Na de tragedie van de Assyrische deportatie begonnen de Israëlieten die in Jeruzalem woonden zich vanuit Jeruzalem te verspreiden en de omliggende gebieden opnieuw te bevolken. Ongeveer honderd jaar na de Assyrische deportaties vielen de Babyloniërs binnen, veroverden het gebied en deporteerden iedereen, inclusief de mensen in Jeruzalem. Zo werd wat er nog over was van Juda en Benjamin onder de Assyriërs, gedeporteerd onder de Babyloniërs. Toen een restant van Israël onder koning Cyrus terugkeerde om de tempel te herbouwen, bedroeg dat aantal amper meer dan 40.000.
Europa ten tijde van de geboorte van Christus
Als we eenmaal op de hoogte zijn van de vroege migraties van de Israëlieten en de grote omvang ervan begrijpen Door hun reizen kunnen we het grote geheel beter zien: de hele wereld van Adam was een Israëlitische wereld geworden. Dit gebeurde toen de vroege Israëlieten naar Griekenland migreerden; later koloniseerden de Feniciërs de kusten van de Middellandse Zee en het westen van Europa; de Trojanen/Romeinen breidden zich geleidelijk uit over heel Italië en veroverden vervolgens het grootste deel van Europa; de Germaanse stammen migreerden en domineerden het noorden en oosten van Europa; en ten slotte kwamen de Parthen aan de macht in het hele Midden-Oosten.
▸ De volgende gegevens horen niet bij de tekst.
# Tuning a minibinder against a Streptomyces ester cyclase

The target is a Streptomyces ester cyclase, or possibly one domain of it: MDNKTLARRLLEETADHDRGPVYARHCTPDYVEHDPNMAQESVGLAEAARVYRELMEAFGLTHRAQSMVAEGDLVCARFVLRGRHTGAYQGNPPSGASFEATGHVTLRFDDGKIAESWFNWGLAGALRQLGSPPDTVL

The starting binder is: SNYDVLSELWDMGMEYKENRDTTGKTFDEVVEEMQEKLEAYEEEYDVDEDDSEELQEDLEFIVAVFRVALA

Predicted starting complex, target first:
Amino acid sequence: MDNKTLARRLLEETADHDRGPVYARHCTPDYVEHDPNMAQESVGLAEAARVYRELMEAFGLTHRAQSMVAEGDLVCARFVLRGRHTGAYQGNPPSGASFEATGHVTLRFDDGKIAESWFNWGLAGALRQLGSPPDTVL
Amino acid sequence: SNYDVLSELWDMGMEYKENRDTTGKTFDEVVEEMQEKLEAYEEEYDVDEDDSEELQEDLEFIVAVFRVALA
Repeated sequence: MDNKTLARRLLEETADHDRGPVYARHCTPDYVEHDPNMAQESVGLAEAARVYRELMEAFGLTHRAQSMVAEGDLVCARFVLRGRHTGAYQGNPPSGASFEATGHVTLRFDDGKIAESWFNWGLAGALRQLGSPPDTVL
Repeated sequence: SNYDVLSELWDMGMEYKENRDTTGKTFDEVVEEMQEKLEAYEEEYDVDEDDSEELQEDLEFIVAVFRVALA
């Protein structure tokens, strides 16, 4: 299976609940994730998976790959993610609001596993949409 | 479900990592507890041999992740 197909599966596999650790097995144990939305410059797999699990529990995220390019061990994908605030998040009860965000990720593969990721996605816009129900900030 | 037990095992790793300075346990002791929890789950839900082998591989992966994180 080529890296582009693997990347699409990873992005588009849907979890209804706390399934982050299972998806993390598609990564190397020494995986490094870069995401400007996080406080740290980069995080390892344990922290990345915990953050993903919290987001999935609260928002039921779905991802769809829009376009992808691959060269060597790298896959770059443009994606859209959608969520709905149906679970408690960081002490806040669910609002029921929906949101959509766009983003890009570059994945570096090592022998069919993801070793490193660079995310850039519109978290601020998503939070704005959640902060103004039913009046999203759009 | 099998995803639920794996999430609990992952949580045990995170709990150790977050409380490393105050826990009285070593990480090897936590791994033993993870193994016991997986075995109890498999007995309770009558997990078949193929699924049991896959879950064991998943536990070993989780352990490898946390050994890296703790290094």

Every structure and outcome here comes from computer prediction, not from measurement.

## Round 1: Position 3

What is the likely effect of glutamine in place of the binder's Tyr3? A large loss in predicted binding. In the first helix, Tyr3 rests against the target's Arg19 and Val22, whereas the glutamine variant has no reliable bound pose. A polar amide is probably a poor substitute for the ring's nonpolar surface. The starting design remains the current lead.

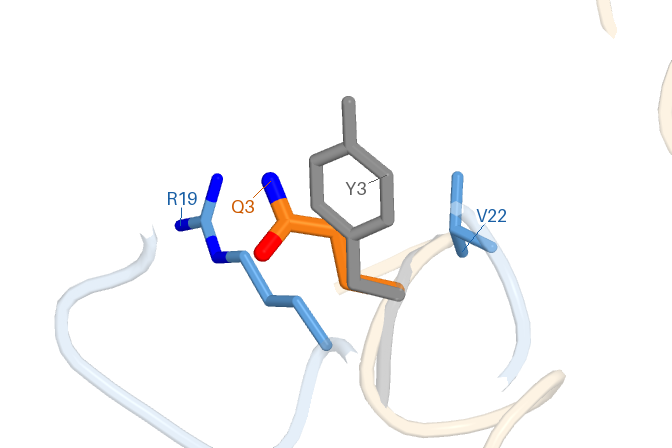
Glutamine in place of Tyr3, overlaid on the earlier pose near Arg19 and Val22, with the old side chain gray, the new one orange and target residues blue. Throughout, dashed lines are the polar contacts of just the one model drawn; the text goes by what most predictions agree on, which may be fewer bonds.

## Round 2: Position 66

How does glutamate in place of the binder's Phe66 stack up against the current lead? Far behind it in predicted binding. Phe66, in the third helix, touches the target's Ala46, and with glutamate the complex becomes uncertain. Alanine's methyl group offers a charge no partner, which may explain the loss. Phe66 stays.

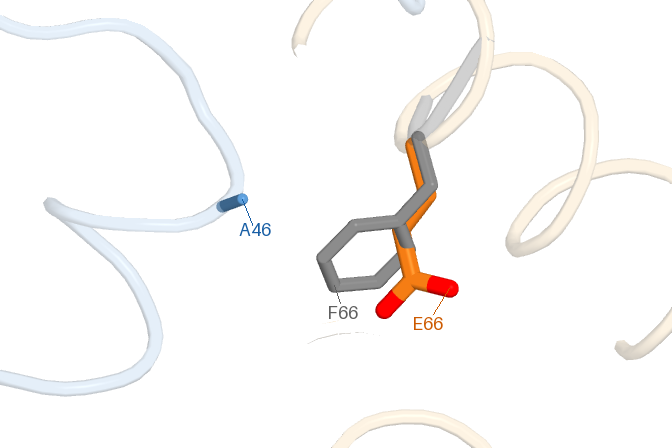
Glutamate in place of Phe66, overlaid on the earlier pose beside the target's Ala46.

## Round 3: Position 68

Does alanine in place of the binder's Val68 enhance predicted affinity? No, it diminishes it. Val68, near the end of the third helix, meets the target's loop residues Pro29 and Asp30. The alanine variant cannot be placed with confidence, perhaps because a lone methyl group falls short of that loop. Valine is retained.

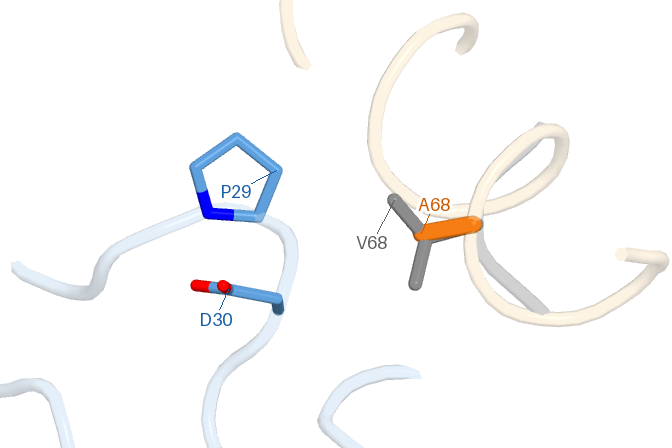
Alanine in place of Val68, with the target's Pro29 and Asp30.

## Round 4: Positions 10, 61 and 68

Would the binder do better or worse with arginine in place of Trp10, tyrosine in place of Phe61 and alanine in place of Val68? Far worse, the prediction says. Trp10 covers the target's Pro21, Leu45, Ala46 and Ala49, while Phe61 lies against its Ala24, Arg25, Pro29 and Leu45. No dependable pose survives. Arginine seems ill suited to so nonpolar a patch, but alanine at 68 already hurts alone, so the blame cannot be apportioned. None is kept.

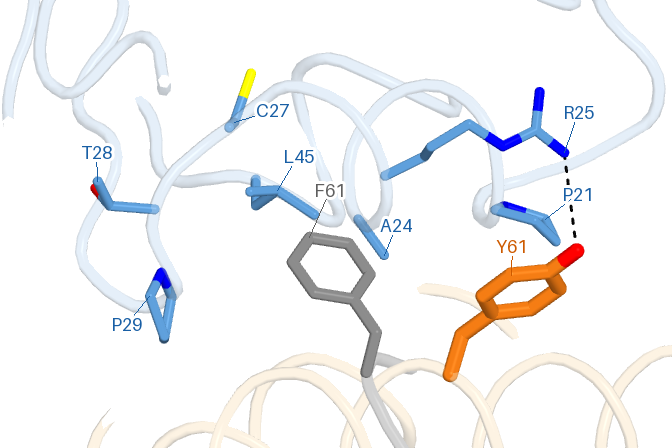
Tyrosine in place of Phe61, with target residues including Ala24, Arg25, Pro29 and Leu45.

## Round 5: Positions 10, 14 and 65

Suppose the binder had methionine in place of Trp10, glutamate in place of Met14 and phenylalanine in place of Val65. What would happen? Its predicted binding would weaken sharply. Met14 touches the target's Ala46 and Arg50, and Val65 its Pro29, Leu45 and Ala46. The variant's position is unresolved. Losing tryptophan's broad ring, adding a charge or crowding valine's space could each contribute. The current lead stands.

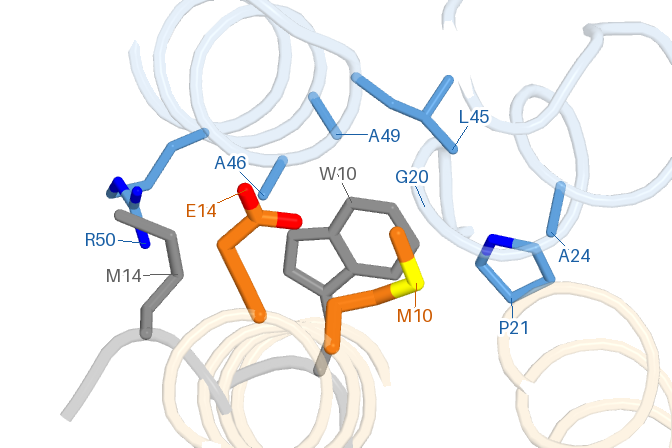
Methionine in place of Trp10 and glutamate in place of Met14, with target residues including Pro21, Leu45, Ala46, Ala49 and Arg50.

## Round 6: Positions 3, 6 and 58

De beloften van God aan Abraham zijn werkelijk in vervulling gegaan.
Alle voormalige Adamitische volken waren omgevormd tot Israëlitische volken. Het feit dat God het land Kanaän aan Israël had gegeven, betekende niet dat Israël voor altijd beperkt zou blijven tot het Beloofde Land. Dus zelfs voordat de Israëlieten van Mozes Kanaän binnenkwamen, begonnen andere Israëlieten zich al over de Adamitische wereld te verspreiden. Na verloop van tijd trok Israël naar het noorden en zuiden, oosten en westen, en uiteindelijk waren de enige volken die overbleven Israëlitische volken. Slaven waren blanke Adamieten, maar geen Israëlieten. Hoewel deze blanke Adamieten nog steeds onder ons zijn, waren hun volken meestal van korte duur. Alle blanke volken zijn nu Israëlitische volken.
Tegen de tijd van Christus was Europa grotendeels Israëlitisch. Een Israëlitische wereld was de perfecte tijd en plaats voor de bediening van Jezus Christus en voor de prediking en verspreiding van zijn evangelie onder zijn volk. Aangezien de blanke Adamitische wereld was vervangen door zijn uitverkoren volk, de Israëlieten, zouden zij allemaal van nature het christendom aanvaarden en van nature veranderen in christelijke naties, waarbij zij alle overgebleven Adamieten met zich meenamen.
Het gekerstende Europa – het zaad van Jacob – koloniseerde vervolgens de wereld en creëerde nieuwe beschaafde blanke christelijke landen. Uit Europa kwamen alle andere blanke naties en landen van de wereld, zoals de Verenigde Staten van Amerika, Canada, Australië, Nieuw-Zeeland en Zuid-Afrika. Deze historische boog vervult de profetie dat het zaad van Jacob zich naar alle uithoeken van de aarde zou verspreiden. Zo was het voorspeld en zo is het gebeurd.